KASONGAN,kalteng.co – Realisasi belanja daerah tahun 2021 mendapat sorotan dari DPRD Kabupaten Katingan. Pasalnya hingga bulan Juli 2021 ini, realisasi belanja daerah tahun 2021, dinilai masih rendah. “Realisasinya kurang lebih di angka 30 persen dari angka APBD. Seharusnya belanja APBD memasuki bulan ke tujuh ini sudah lebih dari angka 30 persen,” ujar Wakil Ketua I DPRD Kabupaten Katingan Nanang Suriansyah, kemarin.
Menurut politikus Partai Golkar ini, dibulan ketujuh ini belanja daerah ada di angka 50 sampai dengan 60 persen, oleh sebab itulah pihak DPRD telah melakukan rapat koordinasi pembahasan APBD Katingan. “Jadi inilah mendasari kami melakukan rapat koordinasi karena hal ini ingin diketahui oleh Kejaksaan Negeri (Kejari) Katingan, mengapa sebabnya realisasi APBD Katingan sampai saat ini masih rendah,” jelasnya.
Namun demikian, Nanang panggilan akrabnya, menduga ini disebabkan karena adanya aturan-aturan dari pusat yang hampir setiap tahun berubah-ubah.
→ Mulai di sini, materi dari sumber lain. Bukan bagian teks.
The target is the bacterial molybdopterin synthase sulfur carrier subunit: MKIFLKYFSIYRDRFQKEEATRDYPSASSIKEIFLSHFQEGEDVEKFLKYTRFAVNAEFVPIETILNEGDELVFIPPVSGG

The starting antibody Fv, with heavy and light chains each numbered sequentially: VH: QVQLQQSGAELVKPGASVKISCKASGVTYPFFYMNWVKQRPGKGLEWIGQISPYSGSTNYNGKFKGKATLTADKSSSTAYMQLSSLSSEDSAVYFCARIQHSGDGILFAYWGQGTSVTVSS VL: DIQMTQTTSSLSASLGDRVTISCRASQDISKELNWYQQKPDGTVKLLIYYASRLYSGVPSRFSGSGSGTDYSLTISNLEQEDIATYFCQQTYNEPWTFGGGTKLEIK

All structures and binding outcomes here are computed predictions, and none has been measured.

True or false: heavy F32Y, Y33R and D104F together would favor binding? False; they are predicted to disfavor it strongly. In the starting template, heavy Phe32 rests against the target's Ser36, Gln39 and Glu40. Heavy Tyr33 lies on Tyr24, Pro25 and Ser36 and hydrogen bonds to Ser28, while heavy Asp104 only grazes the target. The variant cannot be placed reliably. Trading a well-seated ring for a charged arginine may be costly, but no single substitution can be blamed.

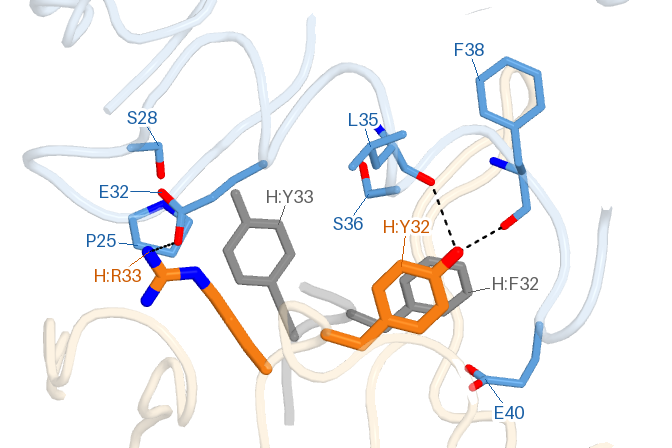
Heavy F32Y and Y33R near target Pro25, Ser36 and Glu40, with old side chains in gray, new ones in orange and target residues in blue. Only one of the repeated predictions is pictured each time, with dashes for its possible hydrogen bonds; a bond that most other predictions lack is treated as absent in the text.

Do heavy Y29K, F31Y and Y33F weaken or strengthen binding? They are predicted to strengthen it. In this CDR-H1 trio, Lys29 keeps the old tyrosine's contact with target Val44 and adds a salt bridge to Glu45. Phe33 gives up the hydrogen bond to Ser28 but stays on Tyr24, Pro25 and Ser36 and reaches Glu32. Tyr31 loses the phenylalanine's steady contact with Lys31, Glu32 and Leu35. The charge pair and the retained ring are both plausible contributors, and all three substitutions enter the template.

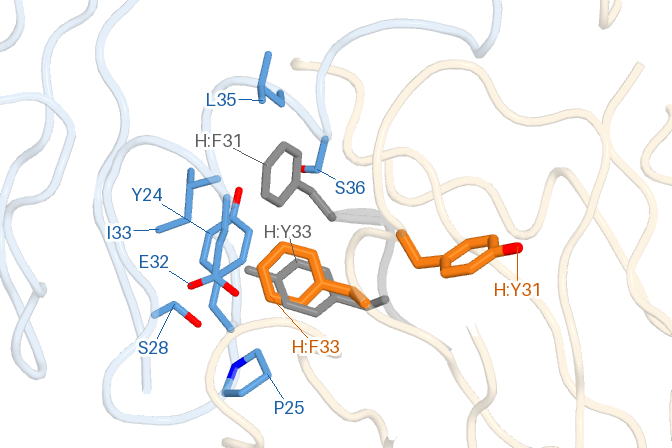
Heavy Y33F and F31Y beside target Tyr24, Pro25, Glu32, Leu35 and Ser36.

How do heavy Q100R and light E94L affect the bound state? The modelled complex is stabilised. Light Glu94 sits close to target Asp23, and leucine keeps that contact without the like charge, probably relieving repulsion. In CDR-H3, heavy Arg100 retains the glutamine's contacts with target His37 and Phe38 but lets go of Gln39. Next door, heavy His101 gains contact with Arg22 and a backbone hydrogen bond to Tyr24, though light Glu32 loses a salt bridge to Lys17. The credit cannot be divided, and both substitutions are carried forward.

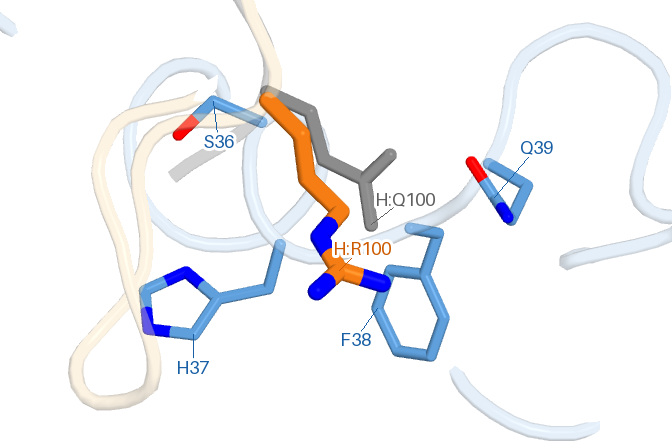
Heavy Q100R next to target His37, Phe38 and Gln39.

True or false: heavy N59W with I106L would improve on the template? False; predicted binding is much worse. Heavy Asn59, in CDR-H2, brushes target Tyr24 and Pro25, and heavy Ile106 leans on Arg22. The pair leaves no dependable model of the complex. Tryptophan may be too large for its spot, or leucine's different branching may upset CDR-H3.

Selain itu, juga ada yang namanya memusatkan atau memfokuskan anggaran untuk kegiatan yang sebelumnya tidak di anggarkan melalui perubahan anggaran. “Itu semua bisa menghambat penyerapan APBD. Karena Pemda harus melakukan inventalisir kembali apa-apa saja kegiatan yang perlu di sesuaikan,” ucapnya.
Wakil rakyat asal daerah pemilihan Katingan III ini juga menyebutkan, kendala lain juga ada kemungkinan dikarenakan Satuan Organisasi Perangkat Daerah (SOPD) itu menganut prinsip kehati-hatian. “Yang dikelola ini uang negara, uang rakyat, karena jika salah sedikit pengelolaannya bisa saja di adukan. Sehingga menyebabkan adanya ketakutan untuk menggunakan anggaran tersebut. Takut terjadi kesalahan,” tandasnya.(eri/uni)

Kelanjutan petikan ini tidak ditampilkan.